定期テストの対策プリントなるものがあるらしい。どんなものなのかは知らない。テストに出る問題が一部まとめられているのだろうか。よくわからない。

「どこから勉強していいかわからない」というのは、範囲のことなのか。それとも何から手をつけていいかわからないというような意味なのか。よくわからん。

なんにせよ、「対策プリント」があるとそれがどう変わるのか。ただの対症療法ではないのか。

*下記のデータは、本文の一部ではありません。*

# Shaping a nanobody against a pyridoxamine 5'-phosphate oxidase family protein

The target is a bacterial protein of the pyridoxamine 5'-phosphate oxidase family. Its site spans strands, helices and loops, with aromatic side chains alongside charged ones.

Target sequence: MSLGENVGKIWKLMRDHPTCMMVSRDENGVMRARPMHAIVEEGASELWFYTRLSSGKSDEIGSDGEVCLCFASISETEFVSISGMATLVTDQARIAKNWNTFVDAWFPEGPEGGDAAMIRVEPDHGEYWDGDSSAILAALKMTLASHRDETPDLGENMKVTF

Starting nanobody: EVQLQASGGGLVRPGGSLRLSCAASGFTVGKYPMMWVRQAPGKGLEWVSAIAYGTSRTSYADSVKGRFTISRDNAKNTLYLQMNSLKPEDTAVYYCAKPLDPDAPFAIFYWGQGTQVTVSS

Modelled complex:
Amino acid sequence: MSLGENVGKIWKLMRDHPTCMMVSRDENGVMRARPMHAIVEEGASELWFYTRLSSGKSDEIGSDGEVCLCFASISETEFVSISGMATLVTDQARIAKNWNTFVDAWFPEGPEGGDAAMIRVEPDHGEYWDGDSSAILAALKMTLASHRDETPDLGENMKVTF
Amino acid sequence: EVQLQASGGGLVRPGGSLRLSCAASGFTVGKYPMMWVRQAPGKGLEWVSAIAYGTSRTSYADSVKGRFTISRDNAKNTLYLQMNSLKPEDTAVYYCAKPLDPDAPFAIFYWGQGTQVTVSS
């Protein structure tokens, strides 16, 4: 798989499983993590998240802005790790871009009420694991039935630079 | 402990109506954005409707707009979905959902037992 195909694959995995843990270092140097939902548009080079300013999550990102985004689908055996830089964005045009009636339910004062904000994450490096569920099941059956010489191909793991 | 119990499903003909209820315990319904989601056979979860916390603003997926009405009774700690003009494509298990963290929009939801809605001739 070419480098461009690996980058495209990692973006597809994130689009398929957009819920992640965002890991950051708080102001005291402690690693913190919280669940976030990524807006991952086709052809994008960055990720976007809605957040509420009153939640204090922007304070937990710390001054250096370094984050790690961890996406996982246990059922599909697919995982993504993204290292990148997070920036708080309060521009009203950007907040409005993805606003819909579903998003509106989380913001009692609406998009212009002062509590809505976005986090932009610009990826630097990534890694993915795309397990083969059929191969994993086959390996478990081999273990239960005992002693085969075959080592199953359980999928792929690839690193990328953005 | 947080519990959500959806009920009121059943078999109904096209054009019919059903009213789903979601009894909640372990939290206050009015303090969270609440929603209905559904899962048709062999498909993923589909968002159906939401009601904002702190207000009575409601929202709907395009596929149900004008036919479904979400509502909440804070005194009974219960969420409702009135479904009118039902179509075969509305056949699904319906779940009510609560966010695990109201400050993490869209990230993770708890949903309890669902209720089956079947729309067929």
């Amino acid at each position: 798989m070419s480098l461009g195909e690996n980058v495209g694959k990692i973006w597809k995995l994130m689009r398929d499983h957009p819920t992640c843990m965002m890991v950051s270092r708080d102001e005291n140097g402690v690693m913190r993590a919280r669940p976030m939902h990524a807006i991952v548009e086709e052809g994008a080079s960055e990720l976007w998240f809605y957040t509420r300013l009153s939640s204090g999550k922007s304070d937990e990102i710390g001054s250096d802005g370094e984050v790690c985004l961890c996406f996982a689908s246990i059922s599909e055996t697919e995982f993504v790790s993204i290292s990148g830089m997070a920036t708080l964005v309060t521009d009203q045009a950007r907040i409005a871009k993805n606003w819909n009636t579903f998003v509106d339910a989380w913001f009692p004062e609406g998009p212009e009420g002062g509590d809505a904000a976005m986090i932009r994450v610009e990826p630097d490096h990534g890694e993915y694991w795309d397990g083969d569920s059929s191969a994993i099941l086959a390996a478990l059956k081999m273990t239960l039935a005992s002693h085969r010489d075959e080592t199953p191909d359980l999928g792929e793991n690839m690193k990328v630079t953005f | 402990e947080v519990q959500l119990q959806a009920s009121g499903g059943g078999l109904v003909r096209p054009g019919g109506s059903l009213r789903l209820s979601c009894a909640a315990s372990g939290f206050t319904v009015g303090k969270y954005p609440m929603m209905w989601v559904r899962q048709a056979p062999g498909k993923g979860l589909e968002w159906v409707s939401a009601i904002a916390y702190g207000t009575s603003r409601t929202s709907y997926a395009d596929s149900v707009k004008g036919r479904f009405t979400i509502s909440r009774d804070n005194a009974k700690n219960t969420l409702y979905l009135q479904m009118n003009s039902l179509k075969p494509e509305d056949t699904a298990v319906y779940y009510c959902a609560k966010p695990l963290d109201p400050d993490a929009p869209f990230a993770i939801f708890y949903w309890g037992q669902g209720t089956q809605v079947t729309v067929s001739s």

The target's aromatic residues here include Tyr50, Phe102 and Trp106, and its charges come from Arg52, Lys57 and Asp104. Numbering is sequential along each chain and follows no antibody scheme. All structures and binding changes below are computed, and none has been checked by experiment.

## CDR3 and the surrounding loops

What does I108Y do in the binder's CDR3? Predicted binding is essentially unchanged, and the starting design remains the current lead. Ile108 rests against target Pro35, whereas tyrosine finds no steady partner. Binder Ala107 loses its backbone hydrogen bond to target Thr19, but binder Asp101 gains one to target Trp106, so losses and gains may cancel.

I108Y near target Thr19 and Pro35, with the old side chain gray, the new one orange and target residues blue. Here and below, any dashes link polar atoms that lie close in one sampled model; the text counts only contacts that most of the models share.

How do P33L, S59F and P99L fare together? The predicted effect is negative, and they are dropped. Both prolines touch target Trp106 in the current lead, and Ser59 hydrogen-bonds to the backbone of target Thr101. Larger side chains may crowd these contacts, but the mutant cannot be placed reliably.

範囲などというものがテストにあるのかもわからない。いわゆる「テスト範囲」とは、主として、どのような内容を出題するつもりなのかということでしかない。ほんらい、範囲はこれまで学習したすべての内容であるはずだからだ。ある範囲だけを出題するとかできるのだろうか。わからん。

「必須」らしい。しかし、なぜ「対策プリント」なるものが、「勉強の仕方が分からない子や、その教科が苦手な子にとっては大切」なのか。

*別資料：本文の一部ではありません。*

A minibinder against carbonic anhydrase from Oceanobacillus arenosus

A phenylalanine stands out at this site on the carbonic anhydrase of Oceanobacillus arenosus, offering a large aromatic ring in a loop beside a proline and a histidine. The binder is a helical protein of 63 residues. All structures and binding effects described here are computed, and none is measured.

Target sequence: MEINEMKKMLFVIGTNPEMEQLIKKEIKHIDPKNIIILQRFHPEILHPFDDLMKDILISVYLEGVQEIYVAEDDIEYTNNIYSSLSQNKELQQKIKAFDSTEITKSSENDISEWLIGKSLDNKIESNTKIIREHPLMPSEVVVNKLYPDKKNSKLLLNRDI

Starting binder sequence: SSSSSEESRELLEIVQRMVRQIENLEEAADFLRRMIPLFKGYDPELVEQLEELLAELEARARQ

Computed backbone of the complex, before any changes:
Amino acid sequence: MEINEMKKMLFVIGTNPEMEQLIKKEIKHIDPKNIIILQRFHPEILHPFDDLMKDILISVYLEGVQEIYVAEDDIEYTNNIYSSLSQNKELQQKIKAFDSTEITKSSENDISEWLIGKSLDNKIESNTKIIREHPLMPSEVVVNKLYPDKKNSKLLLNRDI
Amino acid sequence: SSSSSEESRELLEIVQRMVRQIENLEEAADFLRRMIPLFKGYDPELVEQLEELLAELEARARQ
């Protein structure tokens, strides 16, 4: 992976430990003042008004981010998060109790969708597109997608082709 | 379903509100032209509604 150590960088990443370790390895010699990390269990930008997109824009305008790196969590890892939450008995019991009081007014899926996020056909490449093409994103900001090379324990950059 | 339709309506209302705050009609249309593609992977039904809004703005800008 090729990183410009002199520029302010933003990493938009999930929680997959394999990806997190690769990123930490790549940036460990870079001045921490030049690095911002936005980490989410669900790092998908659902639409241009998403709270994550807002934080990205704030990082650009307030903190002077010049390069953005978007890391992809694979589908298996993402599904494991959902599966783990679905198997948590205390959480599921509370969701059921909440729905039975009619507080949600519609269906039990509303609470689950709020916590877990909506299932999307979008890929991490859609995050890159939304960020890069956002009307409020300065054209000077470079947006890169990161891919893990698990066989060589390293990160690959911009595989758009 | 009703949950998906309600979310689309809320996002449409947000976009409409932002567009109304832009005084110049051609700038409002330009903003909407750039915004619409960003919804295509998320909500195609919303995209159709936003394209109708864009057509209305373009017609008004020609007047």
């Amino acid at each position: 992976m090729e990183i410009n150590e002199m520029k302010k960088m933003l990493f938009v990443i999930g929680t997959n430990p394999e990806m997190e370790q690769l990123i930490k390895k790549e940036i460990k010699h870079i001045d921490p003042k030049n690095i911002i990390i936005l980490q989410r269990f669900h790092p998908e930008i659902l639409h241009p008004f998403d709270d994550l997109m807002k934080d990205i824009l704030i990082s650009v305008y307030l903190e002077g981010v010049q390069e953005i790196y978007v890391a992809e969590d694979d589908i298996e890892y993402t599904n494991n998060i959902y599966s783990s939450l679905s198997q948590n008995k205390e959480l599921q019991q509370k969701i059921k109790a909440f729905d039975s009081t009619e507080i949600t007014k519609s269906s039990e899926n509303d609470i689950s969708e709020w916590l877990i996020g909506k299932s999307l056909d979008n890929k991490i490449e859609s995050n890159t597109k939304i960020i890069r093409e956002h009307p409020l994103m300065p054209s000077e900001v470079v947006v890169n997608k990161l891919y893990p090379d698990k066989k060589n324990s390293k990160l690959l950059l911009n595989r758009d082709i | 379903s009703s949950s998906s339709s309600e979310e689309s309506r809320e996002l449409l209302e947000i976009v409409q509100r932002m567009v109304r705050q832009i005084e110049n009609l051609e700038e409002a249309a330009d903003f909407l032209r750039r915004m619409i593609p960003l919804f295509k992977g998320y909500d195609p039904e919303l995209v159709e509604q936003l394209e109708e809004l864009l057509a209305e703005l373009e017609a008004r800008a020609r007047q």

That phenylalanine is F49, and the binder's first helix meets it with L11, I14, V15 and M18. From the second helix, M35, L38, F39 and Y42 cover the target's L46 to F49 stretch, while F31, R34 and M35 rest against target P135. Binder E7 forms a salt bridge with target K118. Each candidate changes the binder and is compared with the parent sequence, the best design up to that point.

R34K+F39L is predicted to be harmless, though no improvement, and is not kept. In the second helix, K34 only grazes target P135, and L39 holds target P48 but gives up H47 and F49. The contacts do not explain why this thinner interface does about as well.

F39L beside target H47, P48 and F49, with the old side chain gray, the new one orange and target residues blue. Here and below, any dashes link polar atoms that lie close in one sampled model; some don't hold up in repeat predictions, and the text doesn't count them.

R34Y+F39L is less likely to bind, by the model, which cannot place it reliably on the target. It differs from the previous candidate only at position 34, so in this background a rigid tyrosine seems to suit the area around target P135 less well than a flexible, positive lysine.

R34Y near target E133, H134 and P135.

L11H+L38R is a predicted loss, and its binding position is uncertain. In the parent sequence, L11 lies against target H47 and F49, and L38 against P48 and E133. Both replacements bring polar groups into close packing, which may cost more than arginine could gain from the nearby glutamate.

まず、「勉強の仕方が分からない子」と「その教科が苦手な子」は並列していいのか。それぞれに対応するような「対策プリント」なんてできるのだろうか。

また、「勉強の仕方が分からない子」が「対策プリント」をすると、「勉強の仕方」がわかるようになるのだろうか。単に、「これさえやればいいのだな」と誤学習しないか。「勉強の仕方」とは、その指示する範囲はかなり広いはずだ。人生を通じて使うことになるだろう。誰かに勉強のためのツールが勝手に与えてもらえ、それさえやればよいのだと考えるようになってはいけないのではないか。私はダメだと思う。

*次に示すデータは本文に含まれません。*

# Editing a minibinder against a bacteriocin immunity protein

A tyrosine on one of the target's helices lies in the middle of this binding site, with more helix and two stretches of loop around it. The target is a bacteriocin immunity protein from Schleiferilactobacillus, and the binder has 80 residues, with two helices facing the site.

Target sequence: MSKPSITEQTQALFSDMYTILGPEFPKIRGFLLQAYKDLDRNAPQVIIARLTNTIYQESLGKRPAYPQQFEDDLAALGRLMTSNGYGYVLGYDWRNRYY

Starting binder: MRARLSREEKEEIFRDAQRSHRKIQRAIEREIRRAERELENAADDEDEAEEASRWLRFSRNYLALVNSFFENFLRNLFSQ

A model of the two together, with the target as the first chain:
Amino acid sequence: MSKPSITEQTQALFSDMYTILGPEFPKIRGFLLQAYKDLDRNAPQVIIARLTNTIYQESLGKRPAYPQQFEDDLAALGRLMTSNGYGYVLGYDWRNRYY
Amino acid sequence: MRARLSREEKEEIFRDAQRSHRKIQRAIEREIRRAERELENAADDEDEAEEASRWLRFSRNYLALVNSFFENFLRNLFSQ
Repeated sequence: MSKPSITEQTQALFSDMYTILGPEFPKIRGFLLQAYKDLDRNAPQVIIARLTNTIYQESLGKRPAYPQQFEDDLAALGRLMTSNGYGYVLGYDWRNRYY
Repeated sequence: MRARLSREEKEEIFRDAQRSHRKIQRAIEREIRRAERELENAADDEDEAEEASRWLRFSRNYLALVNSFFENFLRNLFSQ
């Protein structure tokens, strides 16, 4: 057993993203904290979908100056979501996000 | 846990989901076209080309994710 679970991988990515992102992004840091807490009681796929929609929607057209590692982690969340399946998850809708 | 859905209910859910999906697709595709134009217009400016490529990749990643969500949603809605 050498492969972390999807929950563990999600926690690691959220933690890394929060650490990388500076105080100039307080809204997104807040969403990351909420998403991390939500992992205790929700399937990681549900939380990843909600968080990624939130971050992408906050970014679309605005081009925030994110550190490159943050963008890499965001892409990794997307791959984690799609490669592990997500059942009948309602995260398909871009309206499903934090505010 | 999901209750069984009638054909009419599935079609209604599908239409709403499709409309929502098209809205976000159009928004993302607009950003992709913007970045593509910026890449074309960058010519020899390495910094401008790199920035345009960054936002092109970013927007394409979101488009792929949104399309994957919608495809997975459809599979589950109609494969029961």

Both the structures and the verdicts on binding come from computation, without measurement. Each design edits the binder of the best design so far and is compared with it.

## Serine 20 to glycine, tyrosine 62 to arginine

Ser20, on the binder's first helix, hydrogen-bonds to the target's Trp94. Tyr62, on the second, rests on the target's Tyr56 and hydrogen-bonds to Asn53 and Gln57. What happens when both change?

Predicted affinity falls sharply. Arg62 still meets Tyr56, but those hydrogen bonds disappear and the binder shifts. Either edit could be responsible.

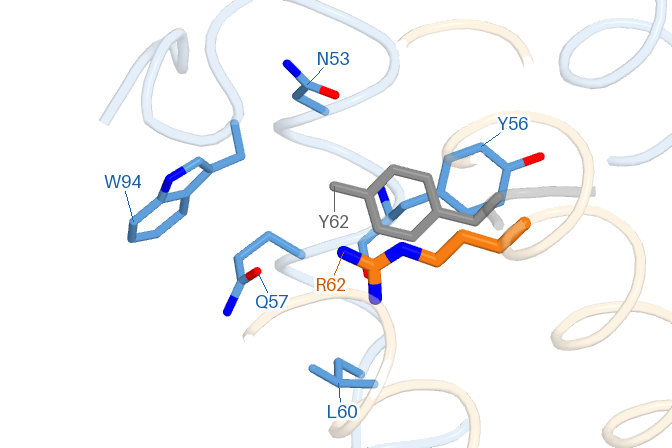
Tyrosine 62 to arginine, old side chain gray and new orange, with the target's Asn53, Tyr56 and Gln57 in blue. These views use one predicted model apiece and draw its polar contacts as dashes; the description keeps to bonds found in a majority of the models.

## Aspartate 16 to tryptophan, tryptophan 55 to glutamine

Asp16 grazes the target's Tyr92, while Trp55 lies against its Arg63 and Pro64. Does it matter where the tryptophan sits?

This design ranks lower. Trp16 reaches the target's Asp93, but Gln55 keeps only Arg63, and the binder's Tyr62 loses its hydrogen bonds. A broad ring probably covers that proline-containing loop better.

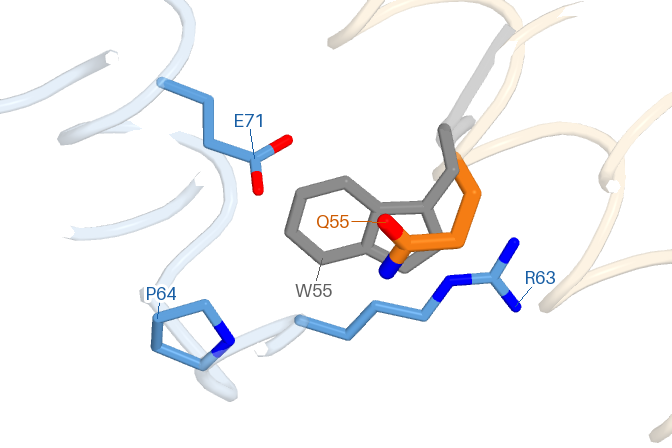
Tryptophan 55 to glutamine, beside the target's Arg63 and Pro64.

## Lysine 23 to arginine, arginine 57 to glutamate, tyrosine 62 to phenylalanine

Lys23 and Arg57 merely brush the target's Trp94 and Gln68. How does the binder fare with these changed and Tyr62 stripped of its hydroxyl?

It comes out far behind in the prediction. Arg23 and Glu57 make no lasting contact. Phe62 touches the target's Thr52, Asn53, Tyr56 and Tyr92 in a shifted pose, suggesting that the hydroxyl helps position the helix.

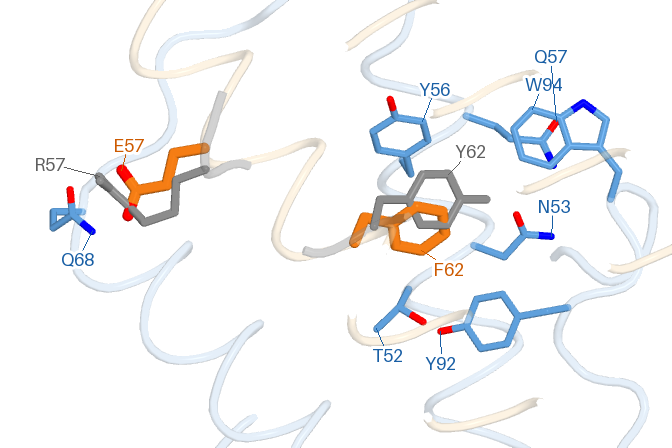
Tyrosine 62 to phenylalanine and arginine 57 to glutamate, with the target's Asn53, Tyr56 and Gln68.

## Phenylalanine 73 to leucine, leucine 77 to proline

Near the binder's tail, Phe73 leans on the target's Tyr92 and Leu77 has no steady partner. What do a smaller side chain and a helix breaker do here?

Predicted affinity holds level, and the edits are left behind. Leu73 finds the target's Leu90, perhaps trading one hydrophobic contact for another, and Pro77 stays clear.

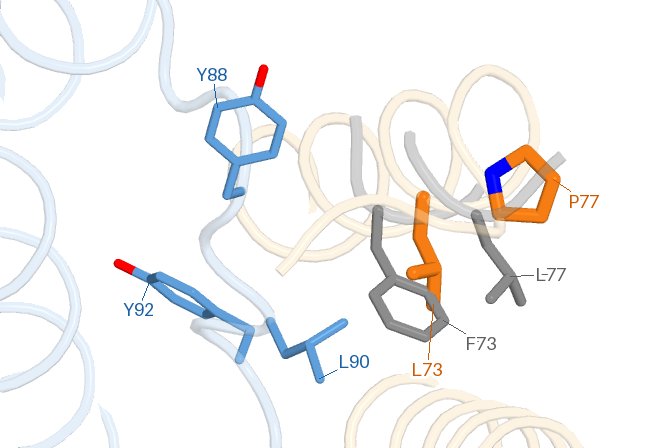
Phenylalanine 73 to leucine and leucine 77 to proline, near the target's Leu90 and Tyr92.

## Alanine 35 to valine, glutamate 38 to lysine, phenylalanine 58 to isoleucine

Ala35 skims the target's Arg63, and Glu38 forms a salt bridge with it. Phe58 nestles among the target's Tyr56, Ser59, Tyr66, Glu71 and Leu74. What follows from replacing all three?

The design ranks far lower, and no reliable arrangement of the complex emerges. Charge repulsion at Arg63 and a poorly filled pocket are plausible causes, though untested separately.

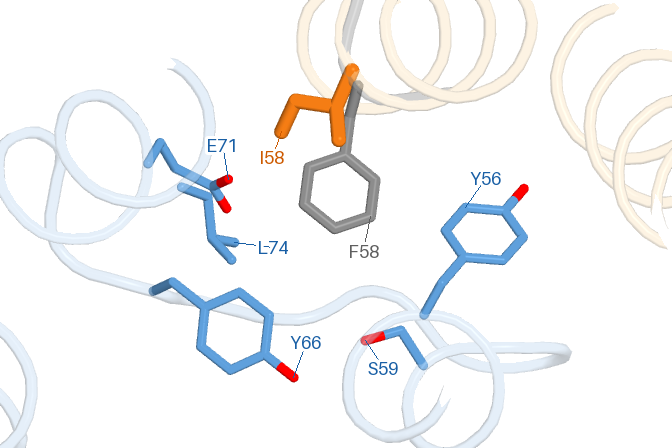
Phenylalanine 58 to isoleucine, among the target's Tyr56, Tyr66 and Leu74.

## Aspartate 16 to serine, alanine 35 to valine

「必須」らしい。もういい加減書くのは嫌になるが、私の所属校は「ある程度より下の学力層の高校」だ。しかし私は(そして私の周囲の同僚たちも)「対策プリント」なるものを配付していない。

なぜ「道しるべ」になるのか。どう「道しるべ」になるのか。「対策プリント」をやると、「勉強の仕方」なるものがわかるようになるのだろうか。そんな「対策プリント」ならぜひ見たい。参考にしたい。自学できるようになる教材である。私はそんな教材を作りたいと思う。しかしかなり難しい。少なくとも、自分の教材で「勉強の仕方」をわからせたという実感はない。

「質問もうまくまとまらない。」とはどういう状態か。他になにが「うまくまとまらない」のだろう。「質問も」ということは他にもなにかまとまらないのだろうか。あるいは〈質問さえも〉という意味か。「質問」というのはそんなに簡単なものなのか。自分のわからなさを自覚して、自分のわからなさを、自分がわかっていることとの関係で言語化できるというのは、そうとうレベルが高い。それができればそもそも「対策プリント」は邪魔だ。自分のわからないところだけを集中して勉強したいだろう。

「対策プリント」なるものを作る人は、自分の授業をどう考えているのか。あるいは、自分の授業の予復習をどのようにすべきだと考えるのか。「対策プリント」をやればテストで点が取れるなら、授業は不要ではないか。

私は、これもすでに何度か書いているように、授業の内容をすべて文章にして配付してきた。復習はその文章を熟読すればいい。授業中はその文章にメモを書き足したり、自分がだいじだと思うところに線を引かせたりする。復習は、それを見直すように指示する。勉強するというのは、基本的には文字を読んで書いてある内容を理解することだと教える。また、どんなふうに(どんなことを考えて)読めばいいかは教材自体にあらわに書いている。つまり、授業とその教材で、あえて言えば「勉強の仕方」を教えていることになる。

やはりなぜ「対策プリント」が「必須」なのかわからない。不思議だ。「対策プリント」はけっきょくのところ、いったい誰のためにあるのだろう。生徒のためではなさそうである。